The Limits of Human Digestion

Human digestion relies on enzymes—molecular tools that break food down. We produce a good range of them, capable of handling starches, proteins, and fats.

But our enzyme toolkit is incomplete. We lack the enzymes needed to break down many of the complex carbohydrates found in plant fibers. When we eat these fibers, our own digestive system makes little headway against them. By the standards of human enzymes alone, much of this material is indigestible.

If human digestion were the whole story, these fibers would pass through entirely unused.

Enter the Microbial Workforce

Human digestion is not the whole story. Waiting in the large intestine is the gut microbiome—trillions of microbes that, collectively, possess an enormous and diverse arsenal of enzymes.

Crucially, the microbiome's enzyme toolkit includes many tools that humans lack—including enzymes capable of breaking down the very plant fibers our own bodies cannot. The microbiome's metabolic capabilities vastly exceed our own.

When undigested fiber reaches the large intestine, the microbes go to work on it through fermentation, breaking down what human digestion could not.

A Partnership With Returns

This is a genuine partnership, and it returns real value. As the microbes ferment the fiber we could not digest, they produce useful compounds—most importantly the short-chain fatty acids that nourish the gut lining and send beneficial signals through the body.

So the arrangement works like this: we eat fiber we cannot use; we deliver it to our microbes; the microbes digest it; and we benefit from the products of their digestion. The microbiome extends our digestive reach, allowing us to derive value from foods that would otherwise be wasted.

Why This Reframes "Indigestible" Fiber

This partnership changes how we should think about fiber. Fiber is often described as "indigestible," and from the narrow perspective of human enzymes, that is true.

But it is misleading. Fiber is not indigestible to the system as a whole—the human-plus-microbiome system. It is simply digested by the microbial partner rather than by us directly. "Indigestible" fiber is, in reality, food for our microbes, and through them, a source of benefit to us.

This is the deep reason fiber matters so much in nutrition, and why feeding the microbiome with a variety of plant fibers is so consistently emphasized.
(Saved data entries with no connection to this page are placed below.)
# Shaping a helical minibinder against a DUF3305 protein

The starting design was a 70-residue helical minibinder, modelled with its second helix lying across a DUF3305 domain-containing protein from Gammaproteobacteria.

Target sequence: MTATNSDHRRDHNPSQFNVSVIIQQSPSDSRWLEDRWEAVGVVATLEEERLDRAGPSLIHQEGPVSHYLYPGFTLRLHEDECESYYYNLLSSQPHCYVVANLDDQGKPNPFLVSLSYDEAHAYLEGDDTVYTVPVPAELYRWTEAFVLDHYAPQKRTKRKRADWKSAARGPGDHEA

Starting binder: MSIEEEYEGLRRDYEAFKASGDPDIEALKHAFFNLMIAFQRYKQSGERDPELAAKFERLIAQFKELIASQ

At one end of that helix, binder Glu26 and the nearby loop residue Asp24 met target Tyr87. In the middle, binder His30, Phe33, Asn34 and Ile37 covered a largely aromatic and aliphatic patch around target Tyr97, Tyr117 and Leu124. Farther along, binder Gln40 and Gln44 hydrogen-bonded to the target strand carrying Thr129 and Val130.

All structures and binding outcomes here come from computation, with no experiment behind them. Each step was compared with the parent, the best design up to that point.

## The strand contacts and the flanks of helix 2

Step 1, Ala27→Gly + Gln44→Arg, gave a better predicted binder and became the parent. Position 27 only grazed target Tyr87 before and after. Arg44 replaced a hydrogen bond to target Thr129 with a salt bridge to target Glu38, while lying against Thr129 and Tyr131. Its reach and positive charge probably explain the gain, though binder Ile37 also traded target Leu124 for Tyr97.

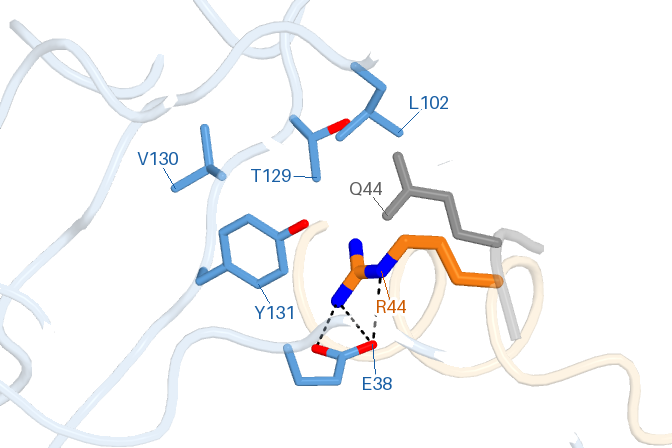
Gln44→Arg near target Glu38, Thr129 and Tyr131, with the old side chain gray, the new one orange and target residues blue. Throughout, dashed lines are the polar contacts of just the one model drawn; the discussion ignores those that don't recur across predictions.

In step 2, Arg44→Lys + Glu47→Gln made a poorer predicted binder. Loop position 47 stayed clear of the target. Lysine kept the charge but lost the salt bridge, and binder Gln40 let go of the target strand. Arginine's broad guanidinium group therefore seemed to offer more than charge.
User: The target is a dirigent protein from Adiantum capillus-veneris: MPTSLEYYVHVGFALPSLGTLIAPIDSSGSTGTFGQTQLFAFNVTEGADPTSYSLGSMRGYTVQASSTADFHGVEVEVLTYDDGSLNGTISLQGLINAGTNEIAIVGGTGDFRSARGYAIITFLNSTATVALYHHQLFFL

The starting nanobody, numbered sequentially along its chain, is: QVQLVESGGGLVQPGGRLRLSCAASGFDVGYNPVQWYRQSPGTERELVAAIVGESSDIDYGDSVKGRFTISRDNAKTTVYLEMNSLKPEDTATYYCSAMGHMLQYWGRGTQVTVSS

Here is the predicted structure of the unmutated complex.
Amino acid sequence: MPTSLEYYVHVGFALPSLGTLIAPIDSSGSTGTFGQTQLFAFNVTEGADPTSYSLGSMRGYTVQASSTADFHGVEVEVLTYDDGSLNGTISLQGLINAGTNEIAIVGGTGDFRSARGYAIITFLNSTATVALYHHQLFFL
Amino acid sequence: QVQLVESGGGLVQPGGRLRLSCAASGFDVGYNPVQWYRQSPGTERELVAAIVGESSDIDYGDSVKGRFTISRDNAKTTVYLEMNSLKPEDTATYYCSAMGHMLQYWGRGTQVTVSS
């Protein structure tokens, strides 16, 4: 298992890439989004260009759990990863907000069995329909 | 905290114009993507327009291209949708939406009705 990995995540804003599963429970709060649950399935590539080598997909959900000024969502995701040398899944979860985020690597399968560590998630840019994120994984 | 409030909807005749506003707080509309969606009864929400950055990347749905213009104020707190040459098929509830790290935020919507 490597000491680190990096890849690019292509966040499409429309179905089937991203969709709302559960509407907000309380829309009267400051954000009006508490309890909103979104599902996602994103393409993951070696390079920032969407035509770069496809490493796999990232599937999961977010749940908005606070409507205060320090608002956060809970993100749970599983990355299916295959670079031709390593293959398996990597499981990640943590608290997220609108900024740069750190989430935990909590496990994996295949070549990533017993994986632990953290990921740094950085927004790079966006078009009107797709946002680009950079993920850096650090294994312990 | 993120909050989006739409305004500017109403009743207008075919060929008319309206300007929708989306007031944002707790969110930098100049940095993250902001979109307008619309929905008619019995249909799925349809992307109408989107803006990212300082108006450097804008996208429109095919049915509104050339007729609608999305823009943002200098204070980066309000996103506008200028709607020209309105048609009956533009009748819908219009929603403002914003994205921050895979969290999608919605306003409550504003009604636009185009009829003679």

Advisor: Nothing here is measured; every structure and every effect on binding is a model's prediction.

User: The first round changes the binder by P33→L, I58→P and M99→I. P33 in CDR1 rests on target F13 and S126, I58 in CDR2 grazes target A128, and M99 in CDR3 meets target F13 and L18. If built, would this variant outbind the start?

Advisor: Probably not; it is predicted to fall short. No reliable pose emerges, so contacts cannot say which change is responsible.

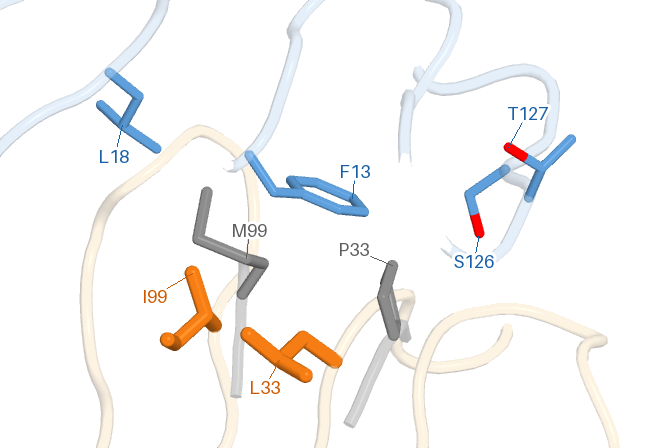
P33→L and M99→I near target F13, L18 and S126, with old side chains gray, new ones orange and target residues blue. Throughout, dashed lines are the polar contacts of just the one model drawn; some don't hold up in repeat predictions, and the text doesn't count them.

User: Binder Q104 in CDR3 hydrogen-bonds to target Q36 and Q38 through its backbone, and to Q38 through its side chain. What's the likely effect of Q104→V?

Digestion as a Shared Achievement

The gut microbiome reframes digestion itself. It is not a purely human accomplishment carried out by human organs and human enzymes. It is, in significant part, a shared achievement between the human body and its microbial partners. By outsourcing what we cannot do to microbes that can, we extend our diet and our nourishment. It is one of the most fundamental partnerships in human biology—and a cornerstone of gut health.